═══ Available records ═══

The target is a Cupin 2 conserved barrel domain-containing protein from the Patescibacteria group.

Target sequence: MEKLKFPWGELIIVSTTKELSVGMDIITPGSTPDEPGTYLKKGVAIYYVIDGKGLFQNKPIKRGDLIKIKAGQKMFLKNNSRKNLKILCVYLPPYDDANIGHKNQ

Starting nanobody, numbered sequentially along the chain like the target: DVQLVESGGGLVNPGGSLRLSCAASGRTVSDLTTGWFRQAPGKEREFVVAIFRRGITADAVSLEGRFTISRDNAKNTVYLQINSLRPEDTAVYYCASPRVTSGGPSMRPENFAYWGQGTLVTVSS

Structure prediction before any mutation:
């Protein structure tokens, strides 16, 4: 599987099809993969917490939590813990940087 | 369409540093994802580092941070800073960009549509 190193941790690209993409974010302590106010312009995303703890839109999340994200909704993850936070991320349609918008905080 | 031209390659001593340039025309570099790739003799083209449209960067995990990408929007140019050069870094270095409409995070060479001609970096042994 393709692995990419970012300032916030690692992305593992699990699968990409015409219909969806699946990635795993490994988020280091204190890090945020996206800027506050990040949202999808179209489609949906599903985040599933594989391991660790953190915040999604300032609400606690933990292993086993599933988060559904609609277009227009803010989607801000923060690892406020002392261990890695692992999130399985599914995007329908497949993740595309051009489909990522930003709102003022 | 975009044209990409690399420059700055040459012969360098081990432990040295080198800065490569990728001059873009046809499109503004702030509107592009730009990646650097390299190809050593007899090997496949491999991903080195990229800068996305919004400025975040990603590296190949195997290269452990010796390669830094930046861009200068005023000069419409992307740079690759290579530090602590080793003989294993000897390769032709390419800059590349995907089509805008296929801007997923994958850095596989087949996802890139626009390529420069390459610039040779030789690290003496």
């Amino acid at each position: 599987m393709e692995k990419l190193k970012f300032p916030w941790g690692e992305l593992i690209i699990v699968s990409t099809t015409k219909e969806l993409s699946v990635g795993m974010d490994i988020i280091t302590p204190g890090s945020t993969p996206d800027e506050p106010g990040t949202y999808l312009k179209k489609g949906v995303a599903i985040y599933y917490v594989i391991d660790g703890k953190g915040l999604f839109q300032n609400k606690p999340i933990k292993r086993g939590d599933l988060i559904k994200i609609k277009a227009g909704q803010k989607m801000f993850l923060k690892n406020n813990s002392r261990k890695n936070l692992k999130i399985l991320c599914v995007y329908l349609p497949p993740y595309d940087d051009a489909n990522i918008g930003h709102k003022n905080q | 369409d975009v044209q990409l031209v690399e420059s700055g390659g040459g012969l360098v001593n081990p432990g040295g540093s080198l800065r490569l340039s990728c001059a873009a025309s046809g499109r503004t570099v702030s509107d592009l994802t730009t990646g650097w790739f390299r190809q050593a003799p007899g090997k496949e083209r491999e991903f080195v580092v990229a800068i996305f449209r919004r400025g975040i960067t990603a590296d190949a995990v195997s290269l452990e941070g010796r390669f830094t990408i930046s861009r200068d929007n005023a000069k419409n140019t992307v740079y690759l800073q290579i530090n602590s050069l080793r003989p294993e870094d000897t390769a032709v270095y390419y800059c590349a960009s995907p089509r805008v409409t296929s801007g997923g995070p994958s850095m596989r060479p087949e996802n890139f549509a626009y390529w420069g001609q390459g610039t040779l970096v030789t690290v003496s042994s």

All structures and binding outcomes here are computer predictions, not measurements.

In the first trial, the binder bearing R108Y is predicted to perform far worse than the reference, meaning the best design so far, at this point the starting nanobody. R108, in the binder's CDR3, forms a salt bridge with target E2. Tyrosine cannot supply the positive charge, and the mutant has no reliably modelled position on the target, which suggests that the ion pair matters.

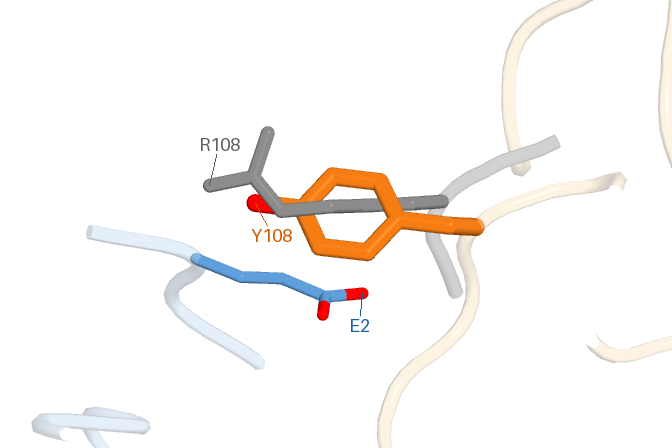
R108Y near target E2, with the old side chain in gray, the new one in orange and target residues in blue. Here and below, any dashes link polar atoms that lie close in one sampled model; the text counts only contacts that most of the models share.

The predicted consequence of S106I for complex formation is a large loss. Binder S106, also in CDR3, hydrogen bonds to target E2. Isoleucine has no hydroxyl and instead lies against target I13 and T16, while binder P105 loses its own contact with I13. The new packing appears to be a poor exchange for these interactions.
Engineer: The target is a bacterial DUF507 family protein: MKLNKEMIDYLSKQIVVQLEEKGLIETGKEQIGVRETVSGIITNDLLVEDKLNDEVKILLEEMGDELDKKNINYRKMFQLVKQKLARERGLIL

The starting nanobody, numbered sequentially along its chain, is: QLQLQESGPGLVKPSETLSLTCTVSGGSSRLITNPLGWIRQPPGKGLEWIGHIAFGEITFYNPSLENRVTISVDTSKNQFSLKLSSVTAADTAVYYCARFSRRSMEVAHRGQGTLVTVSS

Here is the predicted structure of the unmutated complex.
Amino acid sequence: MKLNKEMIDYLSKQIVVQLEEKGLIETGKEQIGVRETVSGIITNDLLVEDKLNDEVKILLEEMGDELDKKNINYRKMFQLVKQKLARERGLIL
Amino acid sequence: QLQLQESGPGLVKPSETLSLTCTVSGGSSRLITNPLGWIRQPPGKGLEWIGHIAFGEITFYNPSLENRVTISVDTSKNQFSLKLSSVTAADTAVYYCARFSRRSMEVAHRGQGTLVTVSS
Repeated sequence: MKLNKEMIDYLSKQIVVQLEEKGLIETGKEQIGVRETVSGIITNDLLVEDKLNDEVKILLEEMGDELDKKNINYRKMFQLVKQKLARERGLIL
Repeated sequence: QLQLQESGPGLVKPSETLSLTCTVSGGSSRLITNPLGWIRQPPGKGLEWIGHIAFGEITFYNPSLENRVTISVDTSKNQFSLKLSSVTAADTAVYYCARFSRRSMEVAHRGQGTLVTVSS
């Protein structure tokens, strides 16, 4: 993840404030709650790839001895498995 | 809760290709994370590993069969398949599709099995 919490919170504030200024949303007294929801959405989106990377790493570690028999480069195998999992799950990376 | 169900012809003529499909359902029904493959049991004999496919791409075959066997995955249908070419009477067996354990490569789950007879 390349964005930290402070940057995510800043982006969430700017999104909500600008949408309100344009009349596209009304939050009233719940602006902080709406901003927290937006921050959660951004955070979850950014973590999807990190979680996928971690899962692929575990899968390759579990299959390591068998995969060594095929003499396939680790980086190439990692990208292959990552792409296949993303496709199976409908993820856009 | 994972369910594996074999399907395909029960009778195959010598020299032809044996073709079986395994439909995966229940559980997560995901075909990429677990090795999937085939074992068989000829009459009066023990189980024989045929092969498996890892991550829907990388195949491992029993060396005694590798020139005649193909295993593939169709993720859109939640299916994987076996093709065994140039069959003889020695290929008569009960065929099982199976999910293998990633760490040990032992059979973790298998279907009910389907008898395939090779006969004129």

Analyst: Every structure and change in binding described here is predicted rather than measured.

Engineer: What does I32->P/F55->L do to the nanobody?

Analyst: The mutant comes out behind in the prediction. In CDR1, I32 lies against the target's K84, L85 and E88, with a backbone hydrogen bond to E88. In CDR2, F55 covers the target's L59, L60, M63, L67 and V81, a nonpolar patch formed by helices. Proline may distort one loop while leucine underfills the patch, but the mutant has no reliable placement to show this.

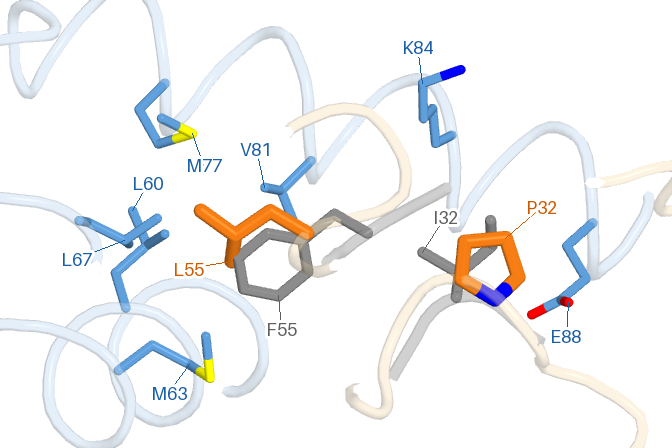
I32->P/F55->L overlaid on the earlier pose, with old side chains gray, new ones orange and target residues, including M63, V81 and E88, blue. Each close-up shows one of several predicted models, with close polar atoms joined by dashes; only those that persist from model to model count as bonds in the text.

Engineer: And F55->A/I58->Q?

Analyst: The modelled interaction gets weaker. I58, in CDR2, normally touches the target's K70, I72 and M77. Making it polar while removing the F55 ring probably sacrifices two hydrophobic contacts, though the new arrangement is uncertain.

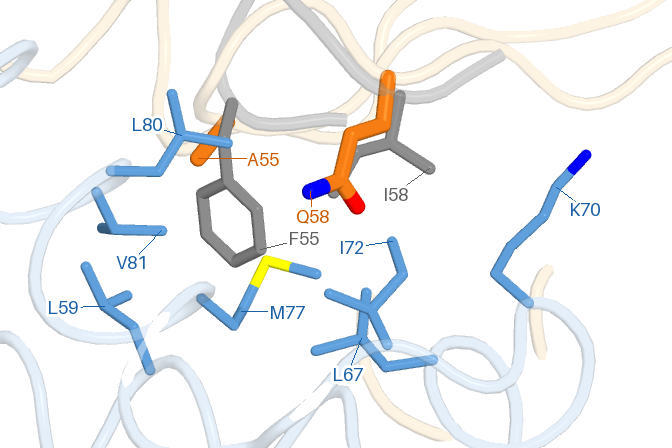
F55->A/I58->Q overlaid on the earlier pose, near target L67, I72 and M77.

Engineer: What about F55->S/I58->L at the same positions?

═══

**Problem to work on**
Find all the lines containing "bonds" in the material, then copy them.

**Solution to the problem**
The predicted consequence of S106I for complex formation is a large loss. Binder S106, also in CDR3, hydrogen bonds to target E2. Isoleucine has no hydroxyl and instead lies against target I13 and T16, while binder P105 loses its own contact with I13. The new packing appears to be a poor exchange for these interactions.
I32->P/F55->L overlaid on the earlier pose, with old side chains gray, new ones orange and target residues, including M63, V81 and E88, blue. Each close-up shows one of several predicted models, with close polar atoms joined by dashes; only those that persist from model to model count as bonds in the text.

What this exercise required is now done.